━━━ RECORDS FOR THE EXERCISE ━━━

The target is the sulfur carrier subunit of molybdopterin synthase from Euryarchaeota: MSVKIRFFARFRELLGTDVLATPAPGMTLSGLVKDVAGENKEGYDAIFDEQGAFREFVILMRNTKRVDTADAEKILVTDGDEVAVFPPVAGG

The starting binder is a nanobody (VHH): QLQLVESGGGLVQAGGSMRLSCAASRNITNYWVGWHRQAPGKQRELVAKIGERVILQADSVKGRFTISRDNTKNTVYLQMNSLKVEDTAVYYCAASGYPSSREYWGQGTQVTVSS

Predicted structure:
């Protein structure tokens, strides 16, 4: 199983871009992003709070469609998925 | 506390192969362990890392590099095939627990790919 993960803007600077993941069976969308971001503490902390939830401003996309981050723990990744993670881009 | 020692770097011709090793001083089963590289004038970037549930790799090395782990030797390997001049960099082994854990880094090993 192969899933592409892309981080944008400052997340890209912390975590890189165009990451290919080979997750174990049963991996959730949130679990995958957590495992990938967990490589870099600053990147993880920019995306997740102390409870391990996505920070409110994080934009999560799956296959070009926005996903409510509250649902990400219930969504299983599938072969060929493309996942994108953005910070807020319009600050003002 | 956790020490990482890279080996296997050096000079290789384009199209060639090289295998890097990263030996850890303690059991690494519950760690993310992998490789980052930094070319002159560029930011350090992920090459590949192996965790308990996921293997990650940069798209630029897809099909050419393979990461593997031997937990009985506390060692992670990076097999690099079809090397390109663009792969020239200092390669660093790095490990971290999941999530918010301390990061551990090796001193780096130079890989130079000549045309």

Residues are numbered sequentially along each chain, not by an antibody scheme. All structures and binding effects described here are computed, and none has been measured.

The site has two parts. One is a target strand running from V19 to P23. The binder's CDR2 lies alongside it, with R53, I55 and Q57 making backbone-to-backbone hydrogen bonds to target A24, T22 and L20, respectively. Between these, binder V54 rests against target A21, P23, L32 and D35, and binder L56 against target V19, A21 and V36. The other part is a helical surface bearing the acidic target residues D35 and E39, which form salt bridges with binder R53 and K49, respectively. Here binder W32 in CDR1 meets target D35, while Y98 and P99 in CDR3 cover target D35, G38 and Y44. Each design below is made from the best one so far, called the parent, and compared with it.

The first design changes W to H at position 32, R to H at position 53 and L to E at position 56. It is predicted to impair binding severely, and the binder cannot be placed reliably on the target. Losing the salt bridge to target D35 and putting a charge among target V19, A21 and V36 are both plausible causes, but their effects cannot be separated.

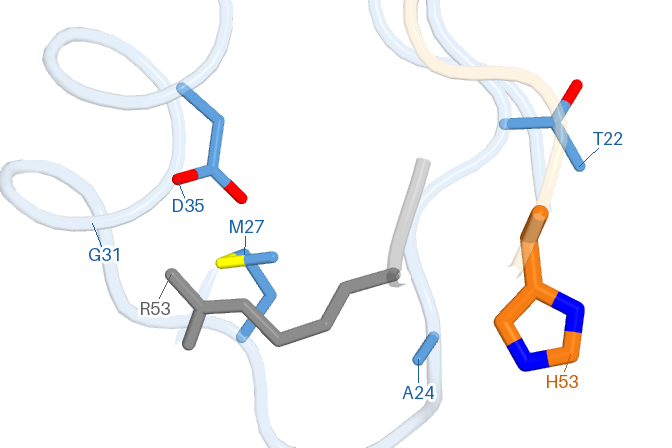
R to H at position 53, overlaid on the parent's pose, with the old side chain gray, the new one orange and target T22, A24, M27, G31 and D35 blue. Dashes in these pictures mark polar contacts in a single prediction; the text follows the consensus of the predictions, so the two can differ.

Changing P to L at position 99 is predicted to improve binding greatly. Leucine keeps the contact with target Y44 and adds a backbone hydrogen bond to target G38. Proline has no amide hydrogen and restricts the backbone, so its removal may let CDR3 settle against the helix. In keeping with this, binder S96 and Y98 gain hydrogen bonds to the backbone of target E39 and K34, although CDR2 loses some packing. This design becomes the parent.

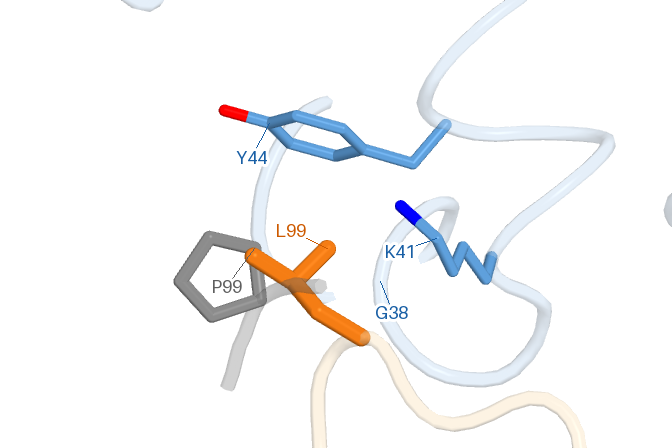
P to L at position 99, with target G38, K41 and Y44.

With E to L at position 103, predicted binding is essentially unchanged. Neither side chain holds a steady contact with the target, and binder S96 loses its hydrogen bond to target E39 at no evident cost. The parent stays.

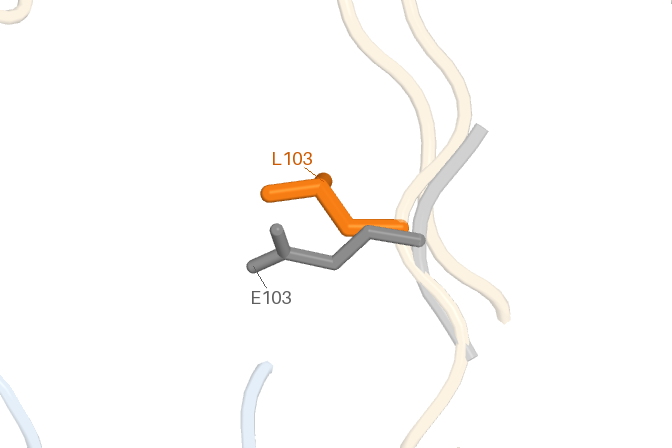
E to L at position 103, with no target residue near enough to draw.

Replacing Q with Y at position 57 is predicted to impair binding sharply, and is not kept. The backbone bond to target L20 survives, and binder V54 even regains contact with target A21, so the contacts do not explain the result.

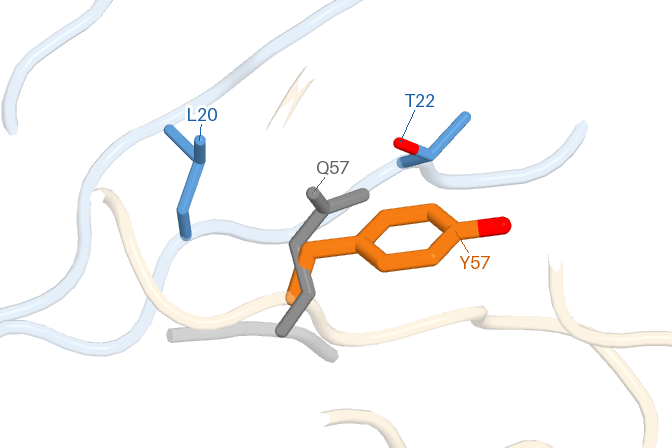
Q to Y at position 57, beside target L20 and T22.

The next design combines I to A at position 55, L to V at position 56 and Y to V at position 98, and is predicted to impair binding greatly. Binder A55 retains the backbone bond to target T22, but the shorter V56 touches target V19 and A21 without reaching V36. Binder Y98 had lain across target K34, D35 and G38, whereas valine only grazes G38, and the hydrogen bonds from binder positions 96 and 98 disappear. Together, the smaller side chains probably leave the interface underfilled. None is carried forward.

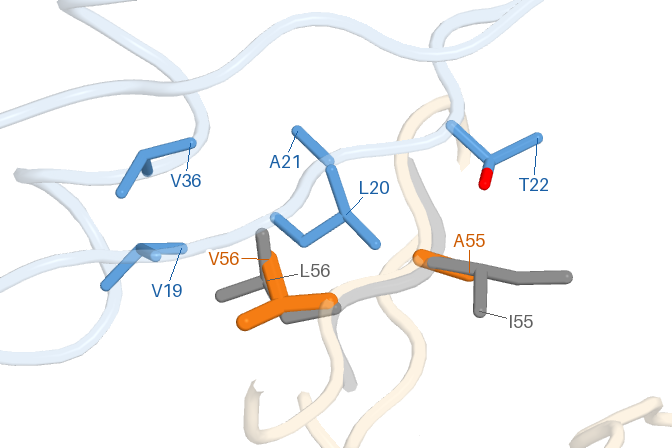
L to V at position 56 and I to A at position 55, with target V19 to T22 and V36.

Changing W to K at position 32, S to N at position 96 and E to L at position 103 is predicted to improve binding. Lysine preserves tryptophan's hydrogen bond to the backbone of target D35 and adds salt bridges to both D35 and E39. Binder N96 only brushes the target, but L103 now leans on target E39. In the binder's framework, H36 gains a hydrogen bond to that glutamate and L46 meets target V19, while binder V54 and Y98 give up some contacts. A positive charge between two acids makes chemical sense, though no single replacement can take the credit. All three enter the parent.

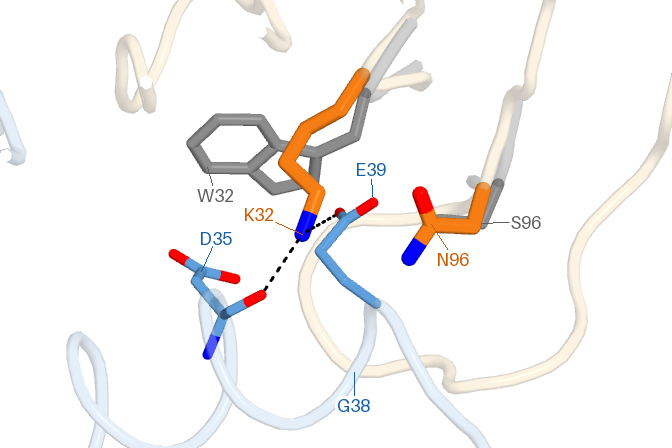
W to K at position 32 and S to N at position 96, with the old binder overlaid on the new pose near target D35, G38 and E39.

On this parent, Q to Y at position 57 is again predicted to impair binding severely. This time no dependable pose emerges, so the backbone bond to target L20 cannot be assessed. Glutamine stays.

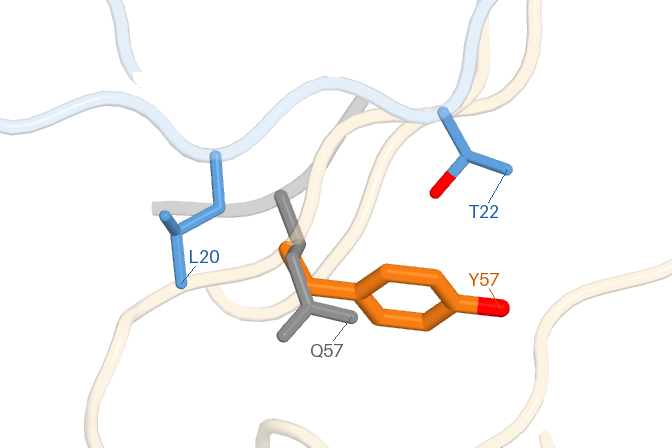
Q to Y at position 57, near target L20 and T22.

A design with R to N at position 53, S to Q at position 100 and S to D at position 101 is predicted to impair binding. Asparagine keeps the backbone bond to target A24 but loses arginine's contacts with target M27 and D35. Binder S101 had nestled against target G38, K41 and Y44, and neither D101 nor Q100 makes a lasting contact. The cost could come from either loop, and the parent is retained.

━━━

WHAT YOU ARE ASKED TO DO:
Find the line that has "Changing W to" in the listing, then retype it and each later line up to the last, exactly. Leave pictures out.

RESULT FOR THIS TASK:
Changing W to K at position 32, S to N at position 96 and E to L at position 103 is predicted to improve binding. Lysine preserves tryptophan's hydrogen bond to the backbone of target D35 and adds salt bridges to both D35 and E39. Binder N96 only brushes the target, but L103 now leans on target E39. In the binder's framework, H36 gains a hydrogen bond to that glutamate and L46 meets target V19, while binder V54 and Y98 give up some contacts. A positive charge between two acids makes chemical sense, though no single replacement can take the credit. All three enter the parent.

W to K at position 32 and S to N at position 96, with the old binder overlaid on the new pose near target D35, G38 and E39.

On this parent, Q to Y at position 57 is again predicted to impair binding severely. This time no dependable pose emerges, so the backbone bond to target L20 cannot be assessed. Glutamine stays.

Q to Y at position 57, near target L20 and T22.

A design with R to N at position 53, S to Q at position 100 and S to D at position 101 is predicted to impair binding. Asparagine keeps the backbone bond to target A24 but loses arginine's contacts with target M27 and D35. Binder S101 had nestled against target G38, K41 and Y44, and neither D101 nor Q100 makes a lasting contact. The cost could come from either loop, and the parent is retained.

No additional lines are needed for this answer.